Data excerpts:
○ ○ ○ ○ ○

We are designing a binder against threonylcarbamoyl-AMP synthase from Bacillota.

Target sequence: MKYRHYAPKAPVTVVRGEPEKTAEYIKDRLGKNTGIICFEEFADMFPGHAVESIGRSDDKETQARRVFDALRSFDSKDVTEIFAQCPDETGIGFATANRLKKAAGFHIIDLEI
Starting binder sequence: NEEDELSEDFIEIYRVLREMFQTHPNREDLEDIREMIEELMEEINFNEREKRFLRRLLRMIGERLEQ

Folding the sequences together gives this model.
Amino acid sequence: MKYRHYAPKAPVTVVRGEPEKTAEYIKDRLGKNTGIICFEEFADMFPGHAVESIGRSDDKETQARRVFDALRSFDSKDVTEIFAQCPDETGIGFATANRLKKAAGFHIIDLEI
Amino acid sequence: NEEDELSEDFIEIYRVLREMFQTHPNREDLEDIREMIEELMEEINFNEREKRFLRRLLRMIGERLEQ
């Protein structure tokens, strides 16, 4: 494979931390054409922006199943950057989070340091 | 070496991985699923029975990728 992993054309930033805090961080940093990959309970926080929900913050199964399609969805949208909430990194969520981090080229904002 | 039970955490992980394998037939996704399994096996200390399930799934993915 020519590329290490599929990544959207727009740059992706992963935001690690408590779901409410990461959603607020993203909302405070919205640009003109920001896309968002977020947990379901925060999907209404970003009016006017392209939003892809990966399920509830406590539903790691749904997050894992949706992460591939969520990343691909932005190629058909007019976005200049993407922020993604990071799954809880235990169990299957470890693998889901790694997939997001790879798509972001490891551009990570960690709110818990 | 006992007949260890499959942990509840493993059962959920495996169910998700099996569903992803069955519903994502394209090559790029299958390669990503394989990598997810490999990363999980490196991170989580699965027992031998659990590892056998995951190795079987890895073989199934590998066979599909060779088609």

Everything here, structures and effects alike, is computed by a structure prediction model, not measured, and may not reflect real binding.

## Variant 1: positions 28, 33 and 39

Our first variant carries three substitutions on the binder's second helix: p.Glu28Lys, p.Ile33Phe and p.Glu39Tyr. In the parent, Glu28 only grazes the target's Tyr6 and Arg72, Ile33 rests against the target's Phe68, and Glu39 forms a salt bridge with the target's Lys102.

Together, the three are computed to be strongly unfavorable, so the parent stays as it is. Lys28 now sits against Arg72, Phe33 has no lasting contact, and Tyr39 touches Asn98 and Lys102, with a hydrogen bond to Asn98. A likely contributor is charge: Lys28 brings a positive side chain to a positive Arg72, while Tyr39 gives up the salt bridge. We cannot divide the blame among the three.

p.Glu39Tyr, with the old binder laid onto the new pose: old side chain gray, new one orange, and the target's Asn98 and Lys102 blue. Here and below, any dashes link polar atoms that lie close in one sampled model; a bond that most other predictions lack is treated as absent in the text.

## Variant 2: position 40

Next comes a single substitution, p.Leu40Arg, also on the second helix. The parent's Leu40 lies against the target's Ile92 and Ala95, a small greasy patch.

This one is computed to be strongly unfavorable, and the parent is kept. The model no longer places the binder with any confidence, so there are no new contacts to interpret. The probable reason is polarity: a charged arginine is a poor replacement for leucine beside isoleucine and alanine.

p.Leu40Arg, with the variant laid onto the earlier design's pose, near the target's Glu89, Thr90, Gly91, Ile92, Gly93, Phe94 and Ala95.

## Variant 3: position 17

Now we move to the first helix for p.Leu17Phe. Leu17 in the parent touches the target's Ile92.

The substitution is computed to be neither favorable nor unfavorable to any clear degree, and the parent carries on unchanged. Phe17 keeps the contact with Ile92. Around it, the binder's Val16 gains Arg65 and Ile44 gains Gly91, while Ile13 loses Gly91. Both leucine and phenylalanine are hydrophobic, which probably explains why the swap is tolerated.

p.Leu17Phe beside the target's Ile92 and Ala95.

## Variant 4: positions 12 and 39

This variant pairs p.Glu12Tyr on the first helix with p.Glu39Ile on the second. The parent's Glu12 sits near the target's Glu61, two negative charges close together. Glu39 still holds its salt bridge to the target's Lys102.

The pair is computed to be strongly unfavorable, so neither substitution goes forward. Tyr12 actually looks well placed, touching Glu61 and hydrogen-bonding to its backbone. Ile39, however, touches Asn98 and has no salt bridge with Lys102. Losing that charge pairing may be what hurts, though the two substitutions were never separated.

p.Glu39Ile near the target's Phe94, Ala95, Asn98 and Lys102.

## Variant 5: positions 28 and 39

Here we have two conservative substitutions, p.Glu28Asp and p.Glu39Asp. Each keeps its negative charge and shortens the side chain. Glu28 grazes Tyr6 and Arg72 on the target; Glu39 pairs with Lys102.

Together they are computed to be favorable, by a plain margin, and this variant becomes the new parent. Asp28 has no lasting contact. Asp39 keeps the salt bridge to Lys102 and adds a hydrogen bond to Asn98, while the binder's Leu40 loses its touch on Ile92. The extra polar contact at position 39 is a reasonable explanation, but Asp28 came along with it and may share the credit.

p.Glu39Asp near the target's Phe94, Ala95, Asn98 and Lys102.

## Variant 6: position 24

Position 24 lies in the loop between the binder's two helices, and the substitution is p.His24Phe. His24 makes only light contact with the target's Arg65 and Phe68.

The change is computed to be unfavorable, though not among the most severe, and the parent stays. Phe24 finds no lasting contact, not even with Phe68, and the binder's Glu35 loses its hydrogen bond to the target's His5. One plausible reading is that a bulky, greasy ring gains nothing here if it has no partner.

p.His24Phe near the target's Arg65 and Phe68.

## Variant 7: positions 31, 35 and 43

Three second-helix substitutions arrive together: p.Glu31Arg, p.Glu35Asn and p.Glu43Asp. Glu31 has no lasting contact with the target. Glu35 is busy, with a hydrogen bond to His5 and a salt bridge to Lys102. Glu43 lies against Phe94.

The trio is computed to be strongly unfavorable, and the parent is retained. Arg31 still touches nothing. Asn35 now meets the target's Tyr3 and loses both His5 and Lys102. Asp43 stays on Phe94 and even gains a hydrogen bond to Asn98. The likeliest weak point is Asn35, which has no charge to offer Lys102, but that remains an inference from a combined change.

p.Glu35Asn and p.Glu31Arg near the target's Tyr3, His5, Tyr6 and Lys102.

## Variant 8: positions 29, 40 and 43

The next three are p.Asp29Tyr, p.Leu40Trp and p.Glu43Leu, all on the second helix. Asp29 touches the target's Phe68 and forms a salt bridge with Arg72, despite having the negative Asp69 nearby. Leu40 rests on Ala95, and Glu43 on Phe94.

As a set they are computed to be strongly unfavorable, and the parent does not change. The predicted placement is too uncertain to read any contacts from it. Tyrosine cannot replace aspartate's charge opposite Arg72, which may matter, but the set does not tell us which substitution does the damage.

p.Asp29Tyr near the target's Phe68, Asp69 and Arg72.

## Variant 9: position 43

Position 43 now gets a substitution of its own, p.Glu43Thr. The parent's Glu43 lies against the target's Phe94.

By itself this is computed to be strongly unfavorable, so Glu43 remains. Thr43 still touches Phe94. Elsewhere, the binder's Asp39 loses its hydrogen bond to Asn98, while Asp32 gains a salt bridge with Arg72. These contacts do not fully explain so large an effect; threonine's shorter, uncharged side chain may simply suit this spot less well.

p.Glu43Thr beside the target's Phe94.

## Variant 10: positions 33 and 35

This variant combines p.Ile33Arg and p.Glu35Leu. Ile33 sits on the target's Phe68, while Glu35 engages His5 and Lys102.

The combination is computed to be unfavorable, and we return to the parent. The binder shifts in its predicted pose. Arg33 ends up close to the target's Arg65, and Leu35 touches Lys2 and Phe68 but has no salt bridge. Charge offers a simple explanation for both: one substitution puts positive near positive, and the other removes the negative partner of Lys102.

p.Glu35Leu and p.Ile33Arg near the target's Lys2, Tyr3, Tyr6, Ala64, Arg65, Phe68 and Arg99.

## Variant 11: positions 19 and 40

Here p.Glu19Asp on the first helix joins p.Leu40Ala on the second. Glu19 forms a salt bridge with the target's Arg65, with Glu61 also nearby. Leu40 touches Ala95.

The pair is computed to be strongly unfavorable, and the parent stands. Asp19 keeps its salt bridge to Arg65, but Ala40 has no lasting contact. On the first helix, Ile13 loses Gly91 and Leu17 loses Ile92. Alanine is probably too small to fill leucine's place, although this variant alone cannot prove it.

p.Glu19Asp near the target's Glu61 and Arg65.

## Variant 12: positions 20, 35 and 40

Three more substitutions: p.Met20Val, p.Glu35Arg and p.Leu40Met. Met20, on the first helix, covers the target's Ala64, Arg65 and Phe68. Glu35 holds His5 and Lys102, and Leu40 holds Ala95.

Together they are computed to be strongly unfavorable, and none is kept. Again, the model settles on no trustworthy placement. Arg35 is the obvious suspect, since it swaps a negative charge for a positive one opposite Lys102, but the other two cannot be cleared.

○ ○ ○ ○ ○

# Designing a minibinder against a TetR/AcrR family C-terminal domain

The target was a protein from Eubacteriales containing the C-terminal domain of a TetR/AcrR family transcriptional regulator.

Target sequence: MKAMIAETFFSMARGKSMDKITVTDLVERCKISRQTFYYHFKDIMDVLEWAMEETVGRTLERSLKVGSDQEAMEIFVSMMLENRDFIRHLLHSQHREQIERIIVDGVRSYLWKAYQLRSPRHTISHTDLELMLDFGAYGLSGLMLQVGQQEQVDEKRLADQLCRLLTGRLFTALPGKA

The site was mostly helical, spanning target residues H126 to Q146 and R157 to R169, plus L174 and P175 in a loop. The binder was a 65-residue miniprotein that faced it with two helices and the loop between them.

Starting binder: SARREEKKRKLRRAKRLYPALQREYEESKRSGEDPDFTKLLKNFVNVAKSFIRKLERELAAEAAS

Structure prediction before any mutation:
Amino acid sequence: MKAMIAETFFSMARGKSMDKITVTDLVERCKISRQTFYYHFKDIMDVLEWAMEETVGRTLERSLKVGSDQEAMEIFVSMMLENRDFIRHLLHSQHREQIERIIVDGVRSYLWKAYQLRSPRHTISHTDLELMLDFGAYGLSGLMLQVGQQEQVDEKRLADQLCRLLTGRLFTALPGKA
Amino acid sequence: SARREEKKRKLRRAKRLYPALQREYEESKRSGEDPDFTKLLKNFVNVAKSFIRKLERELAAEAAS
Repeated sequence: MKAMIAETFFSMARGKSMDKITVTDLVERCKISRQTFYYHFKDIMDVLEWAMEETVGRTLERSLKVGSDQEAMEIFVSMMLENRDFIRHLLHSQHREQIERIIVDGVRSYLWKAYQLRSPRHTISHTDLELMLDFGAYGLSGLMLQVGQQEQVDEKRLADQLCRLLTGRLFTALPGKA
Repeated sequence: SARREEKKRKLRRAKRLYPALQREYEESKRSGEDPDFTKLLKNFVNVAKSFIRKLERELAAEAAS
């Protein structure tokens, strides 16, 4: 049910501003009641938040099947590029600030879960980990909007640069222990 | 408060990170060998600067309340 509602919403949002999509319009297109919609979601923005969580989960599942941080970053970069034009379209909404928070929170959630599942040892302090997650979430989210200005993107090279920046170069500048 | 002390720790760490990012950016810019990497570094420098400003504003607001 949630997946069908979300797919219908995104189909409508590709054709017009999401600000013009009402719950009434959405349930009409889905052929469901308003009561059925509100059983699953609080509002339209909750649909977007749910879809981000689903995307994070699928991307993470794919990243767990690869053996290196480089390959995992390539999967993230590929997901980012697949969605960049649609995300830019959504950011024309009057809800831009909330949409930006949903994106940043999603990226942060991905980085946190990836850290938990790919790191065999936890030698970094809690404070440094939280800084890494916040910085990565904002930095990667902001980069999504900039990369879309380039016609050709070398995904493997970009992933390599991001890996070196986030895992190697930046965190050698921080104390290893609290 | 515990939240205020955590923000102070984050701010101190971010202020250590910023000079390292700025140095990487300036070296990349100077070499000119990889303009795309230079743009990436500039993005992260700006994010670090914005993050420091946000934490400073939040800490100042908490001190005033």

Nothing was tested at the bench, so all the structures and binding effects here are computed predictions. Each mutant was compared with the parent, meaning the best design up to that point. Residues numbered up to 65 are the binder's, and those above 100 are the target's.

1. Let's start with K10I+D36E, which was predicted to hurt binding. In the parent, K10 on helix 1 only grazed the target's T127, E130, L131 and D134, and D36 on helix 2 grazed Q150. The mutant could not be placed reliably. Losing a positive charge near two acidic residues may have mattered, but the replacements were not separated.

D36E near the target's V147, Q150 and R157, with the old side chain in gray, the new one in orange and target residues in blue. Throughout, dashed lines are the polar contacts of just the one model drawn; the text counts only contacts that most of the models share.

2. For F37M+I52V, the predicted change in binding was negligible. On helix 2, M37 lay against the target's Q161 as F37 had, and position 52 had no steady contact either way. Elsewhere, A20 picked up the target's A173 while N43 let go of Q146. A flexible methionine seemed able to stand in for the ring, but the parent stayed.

○ ○ ○ ○ ○

EXERCISE REQUIREMENTS: All that is wanted is an exact copy of the lines above from the one with "Three second-helix substitutions" through the one with "p.Asp29Tyr near the", with both ends included.

REPLY:
Three second-helix substitutions arrive together: p.Glu31Arg, p.Glu35Asn and p.Glu43Asp. Glu31 has no lasting contact with the target. Glu35 is busy, with a hydrogen bond to His5 and a salt bridge to Lys102. Glu43 lies against Phe94.

The trio is computed to be strongly unfavorable, and the parent is retained. Arg31 still touches nothing. Asn35 now meets the target's Tyr3 and loses both His5 and Lys102. Asp43 stays on Phe94 and even gains a hydrogen bond to Asn98. The likeliest weak point is Asn35, which has no charge to offer Lys102, but that remains an inference from a combined change.

p.Glu35Asn and p.Glu31Arg near the target's Tyr3, His5, Tyr6 and Lys102.

## Variant 8: positions 29, 40 and 43

The next three are p.Asp29Tyr, p.Leu40Trp and p.Glu43Leu, all on the second helix. Asp29 touches the target's Phe68 and forms a salt bridge with Arg72, despite having the negative Asp69 nearby. Leu40 rests on Ala95, and Glu43 on Phe94.

As a set they are computed to be strongly unfavorable, and the parent does not change. The predicted placement is too uncertain to read any contacts from it. Tyrosine cannot replace aspartate's charge opposite Arg72, which may matter, but the set does not tell us which substitution does the damage.

p.Asp29Tyr near the target's Phe68, Asp69 and Arg72.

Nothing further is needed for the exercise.